Le succès foudroyant de la campagne de Roumanie réalise ce que l’éloquence des journalistes eût été incapable d’obtenir. Une fois de plus, l’Allemagne s’enivre de gloire militaire.

Les fanfares de victoire éclatent dès la chute de Tutracam. Ensuite, c’est l’invasion de la « Dobroudja. « Sous la direction de chefs militaires habiles et méthodiques, enflammés de rancunes profondes contre des adversaires perfides, les compagnons d’armes allemands, bulgares et turcs volent de victoire en victoire. Nous sommes revenus aux jours glorieux où nous traversions en tempête la Belgique et la Serbie.
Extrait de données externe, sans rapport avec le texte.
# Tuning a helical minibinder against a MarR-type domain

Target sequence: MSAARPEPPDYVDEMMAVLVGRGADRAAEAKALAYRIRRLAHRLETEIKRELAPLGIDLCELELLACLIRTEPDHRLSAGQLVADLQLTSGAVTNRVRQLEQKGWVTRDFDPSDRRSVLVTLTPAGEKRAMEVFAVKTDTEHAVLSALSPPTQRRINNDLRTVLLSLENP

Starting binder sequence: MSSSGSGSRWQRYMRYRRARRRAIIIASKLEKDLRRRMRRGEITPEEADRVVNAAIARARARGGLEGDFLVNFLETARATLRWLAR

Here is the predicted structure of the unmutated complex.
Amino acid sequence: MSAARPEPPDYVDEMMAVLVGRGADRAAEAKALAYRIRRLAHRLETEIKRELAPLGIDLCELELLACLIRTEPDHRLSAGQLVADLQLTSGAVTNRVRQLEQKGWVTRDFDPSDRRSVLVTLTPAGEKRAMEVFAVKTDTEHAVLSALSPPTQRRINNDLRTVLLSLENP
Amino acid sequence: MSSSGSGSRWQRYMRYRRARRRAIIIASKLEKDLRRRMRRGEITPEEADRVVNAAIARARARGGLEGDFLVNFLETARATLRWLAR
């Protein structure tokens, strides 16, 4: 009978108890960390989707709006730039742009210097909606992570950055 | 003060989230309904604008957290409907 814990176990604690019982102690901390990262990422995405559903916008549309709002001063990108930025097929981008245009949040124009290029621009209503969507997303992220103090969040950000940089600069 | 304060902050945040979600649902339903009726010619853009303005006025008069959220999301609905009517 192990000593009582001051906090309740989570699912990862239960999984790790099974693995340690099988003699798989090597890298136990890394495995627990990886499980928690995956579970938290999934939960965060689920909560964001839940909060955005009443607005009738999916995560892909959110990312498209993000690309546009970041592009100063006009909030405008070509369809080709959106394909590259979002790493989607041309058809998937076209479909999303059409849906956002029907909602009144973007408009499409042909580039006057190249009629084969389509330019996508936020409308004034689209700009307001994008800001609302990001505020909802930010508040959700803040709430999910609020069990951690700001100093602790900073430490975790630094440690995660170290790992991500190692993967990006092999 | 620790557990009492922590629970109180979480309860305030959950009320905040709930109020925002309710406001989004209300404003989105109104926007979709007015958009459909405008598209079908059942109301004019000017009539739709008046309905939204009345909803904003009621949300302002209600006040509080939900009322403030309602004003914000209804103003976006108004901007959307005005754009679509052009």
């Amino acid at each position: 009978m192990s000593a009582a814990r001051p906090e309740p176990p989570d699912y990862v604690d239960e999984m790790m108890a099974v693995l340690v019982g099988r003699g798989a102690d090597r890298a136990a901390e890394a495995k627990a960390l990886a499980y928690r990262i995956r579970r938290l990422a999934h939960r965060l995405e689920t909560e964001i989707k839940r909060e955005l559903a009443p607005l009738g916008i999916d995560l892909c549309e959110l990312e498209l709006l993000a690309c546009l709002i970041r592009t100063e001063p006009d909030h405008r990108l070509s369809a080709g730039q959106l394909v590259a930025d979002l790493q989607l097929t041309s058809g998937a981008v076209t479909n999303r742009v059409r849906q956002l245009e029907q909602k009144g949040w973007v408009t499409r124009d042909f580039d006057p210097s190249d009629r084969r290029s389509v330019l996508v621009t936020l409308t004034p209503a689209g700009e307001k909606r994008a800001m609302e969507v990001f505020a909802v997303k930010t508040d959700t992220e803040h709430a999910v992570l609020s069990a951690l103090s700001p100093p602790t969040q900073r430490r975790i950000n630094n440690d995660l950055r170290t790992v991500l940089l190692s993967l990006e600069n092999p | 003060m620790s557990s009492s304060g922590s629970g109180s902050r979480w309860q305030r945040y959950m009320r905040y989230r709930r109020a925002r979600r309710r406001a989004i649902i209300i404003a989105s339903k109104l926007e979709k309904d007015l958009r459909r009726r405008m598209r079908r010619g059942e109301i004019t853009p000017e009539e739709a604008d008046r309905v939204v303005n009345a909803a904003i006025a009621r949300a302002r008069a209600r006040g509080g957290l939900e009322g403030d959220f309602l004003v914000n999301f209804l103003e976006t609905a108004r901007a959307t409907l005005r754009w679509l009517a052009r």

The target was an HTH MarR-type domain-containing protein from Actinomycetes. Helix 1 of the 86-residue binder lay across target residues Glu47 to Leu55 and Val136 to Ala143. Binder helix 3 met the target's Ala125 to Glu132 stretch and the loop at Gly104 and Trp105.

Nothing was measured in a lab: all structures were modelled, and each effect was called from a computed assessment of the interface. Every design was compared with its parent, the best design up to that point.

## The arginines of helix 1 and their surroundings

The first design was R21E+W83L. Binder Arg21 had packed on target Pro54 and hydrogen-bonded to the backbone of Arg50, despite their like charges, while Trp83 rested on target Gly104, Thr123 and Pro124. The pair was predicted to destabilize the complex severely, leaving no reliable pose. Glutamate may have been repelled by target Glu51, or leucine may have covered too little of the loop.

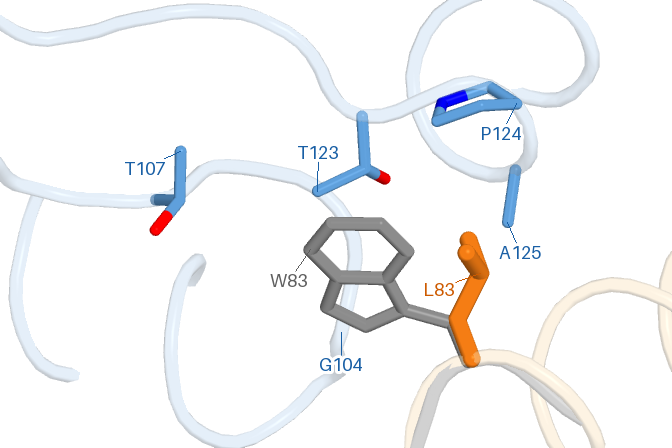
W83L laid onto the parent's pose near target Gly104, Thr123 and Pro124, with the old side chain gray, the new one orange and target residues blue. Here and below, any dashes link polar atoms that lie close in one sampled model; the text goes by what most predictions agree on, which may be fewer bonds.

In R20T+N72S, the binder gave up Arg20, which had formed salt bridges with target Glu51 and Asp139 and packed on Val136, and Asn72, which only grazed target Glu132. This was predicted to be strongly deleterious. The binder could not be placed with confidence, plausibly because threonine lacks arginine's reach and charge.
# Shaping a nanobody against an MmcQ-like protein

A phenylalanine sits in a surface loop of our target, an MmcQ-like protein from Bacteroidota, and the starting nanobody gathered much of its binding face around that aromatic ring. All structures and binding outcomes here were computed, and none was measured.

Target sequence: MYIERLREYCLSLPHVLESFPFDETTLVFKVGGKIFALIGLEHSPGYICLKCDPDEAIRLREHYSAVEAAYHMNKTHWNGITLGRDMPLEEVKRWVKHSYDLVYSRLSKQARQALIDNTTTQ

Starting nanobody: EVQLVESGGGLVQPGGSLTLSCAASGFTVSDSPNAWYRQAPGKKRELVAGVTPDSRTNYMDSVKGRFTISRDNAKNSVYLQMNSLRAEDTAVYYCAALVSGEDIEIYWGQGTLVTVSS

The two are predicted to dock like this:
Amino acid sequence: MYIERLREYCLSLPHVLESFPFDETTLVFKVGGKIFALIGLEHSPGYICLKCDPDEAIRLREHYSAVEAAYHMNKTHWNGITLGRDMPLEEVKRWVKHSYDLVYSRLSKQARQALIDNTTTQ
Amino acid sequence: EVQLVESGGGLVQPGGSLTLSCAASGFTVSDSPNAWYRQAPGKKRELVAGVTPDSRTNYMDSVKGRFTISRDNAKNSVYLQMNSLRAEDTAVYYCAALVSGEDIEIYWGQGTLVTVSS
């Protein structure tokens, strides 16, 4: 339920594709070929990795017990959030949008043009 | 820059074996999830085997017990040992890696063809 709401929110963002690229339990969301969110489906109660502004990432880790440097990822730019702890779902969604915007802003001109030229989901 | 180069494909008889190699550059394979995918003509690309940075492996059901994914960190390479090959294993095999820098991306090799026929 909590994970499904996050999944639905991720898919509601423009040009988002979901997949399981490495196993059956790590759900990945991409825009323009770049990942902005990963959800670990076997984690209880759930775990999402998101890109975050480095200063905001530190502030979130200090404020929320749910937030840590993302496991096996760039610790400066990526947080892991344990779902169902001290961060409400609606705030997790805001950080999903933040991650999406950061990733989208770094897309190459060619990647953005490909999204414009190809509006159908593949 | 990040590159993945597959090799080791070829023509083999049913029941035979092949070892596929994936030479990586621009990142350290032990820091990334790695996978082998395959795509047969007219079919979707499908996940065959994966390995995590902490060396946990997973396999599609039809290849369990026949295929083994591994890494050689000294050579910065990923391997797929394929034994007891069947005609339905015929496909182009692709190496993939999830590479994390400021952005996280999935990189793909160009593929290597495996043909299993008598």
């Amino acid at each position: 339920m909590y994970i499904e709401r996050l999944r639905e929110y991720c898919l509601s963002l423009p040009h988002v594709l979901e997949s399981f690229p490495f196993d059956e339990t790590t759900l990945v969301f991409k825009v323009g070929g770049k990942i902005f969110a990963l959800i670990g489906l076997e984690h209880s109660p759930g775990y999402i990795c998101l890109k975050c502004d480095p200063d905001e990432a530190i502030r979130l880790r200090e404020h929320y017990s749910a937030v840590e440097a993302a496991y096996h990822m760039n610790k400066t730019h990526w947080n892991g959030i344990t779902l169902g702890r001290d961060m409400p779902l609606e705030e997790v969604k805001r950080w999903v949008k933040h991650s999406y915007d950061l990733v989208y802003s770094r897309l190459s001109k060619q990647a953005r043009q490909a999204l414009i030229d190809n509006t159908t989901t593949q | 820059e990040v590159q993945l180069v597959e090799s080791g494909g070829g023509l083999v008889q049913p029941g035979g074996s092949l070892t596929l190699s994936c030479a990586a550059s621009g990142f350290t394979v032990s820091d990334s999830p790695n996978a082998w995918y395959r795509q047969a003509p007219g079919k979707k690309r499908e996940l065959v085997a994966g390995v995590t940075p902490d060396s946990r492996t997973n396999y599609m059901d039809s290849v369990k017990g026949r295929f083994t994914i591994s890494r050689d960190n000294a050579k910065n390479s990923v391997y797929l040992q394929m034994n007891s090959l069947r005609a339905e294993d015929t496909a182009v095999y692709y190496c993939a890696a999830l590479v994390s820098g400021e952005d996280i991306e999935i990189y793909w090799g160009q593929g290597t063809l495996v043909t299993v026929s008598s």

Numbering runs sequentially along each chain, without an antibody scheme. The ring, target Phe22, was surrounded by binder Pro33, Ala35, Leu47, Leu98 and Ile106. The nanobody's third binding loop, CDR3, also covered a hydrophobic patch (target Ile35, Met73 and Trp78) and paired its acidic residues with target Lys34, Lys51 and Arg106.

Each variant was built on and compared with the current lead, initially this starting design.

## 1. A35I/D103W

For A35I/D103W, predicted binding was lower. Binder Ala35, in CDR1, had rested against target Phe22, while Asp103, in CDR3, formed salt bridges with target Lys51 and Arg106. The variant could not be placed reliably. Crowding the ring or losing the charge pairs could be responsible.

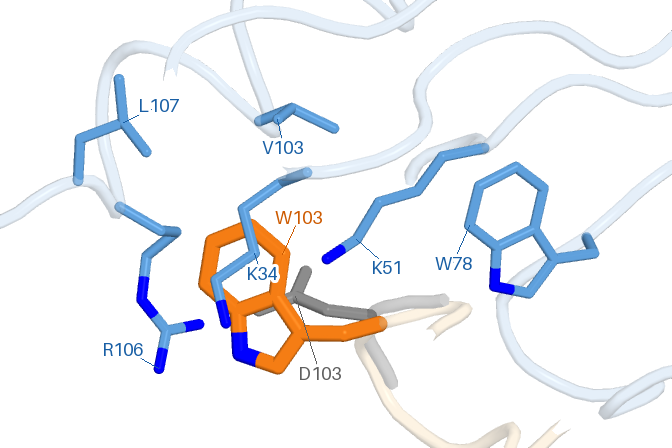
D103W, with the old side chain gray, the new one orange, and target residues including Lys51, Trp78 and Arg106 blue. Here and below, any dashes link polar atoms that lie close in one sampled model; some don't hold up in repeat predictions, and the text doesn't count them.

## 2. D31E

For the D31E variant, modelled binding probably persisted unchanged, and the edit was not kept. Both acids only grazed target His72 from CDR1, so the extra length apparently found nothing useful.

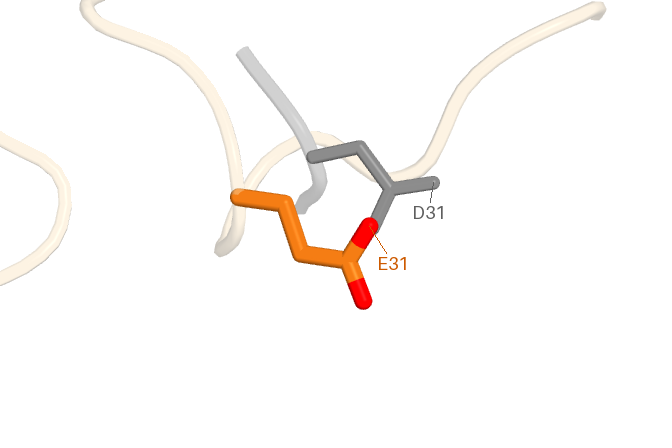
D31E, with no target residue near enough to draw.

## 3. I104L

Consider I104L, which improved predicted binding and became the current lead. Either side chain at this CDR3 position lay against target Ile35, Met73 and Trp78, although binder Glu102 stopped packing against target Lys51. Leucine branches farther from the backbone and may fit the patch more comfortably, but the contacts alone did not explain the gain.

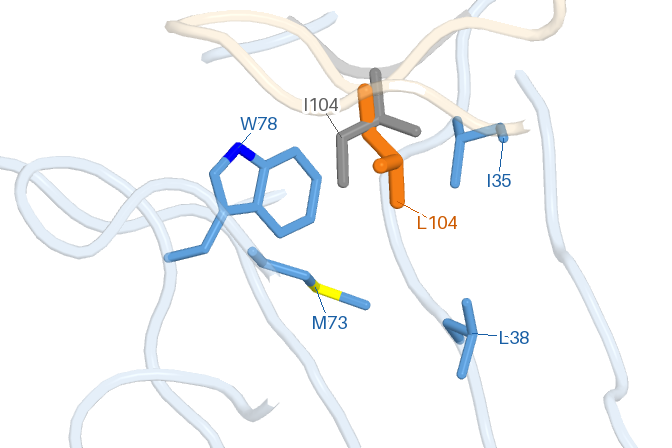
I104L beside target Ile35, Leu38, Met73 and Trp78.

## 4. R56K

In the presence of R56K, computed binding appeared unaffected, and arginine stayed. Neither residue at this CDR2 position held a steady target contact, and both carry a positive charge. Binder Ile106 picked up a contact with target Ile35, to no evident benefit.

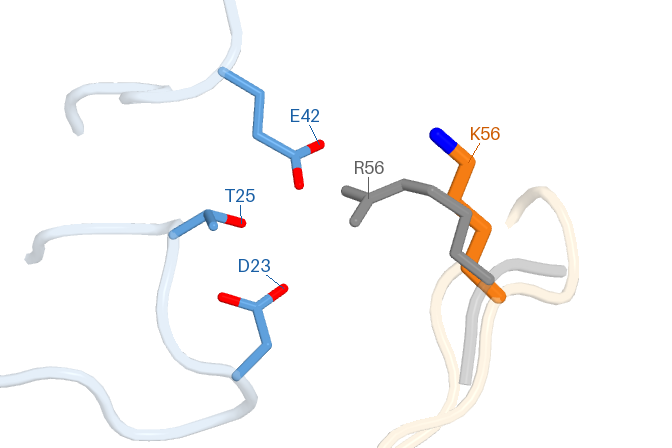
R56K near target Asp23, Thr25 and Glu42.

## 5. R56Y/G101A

Des tâches nouvelles s’offrent à la vaillance de nos troupes ; elles s’annoncent difficiles, mais ce brillant début garantit un brillant avenir. » (Neue Badische Laudeszeitung, 11 septembre.) Léger mouvement de déception, lorsque l’Empereur télégraphie à l’Impératrice la nouvelle d’une victoire décisive. Tout le monde croit à un nouveau Sedan, voit la Roumanie définitivement écrasée, la paix conclue. Il faut que la presse commente laborieusement le mot décisif : « Quand nous parlons de victoire décisive, il s’agit d’une victoire qui a empêché l’ennemi de poursuivre les opérations qu’il projetait, et qui a modifié, d’une façon décisive, la situation sur un des théâtres de la guerre. » (Kœlnische Volkszeitung, 19 septembre.) Mais le cours des victoires ne se ralentit pas. Des communiqués flamboyants célèbrent la prise de Silistria, la victoire de Hermannstadt, la chute de Constanza, le passage du Danube. A l’annonce de la prise de Bucarest, transports d’allégresse : « La capitale de la Roumanie est tombée ; et la Russie, la grande, la sainte, l’invincible Russie, en mettant toute sa puissance militaire au service de la Roumanie, n’a pu empêcher cette catastrophe !… Bucarest est à nous et Constantinople est à jamais inaccessible au Tsar.. » (Kœhnische Volkszeitung, 7 décembre.)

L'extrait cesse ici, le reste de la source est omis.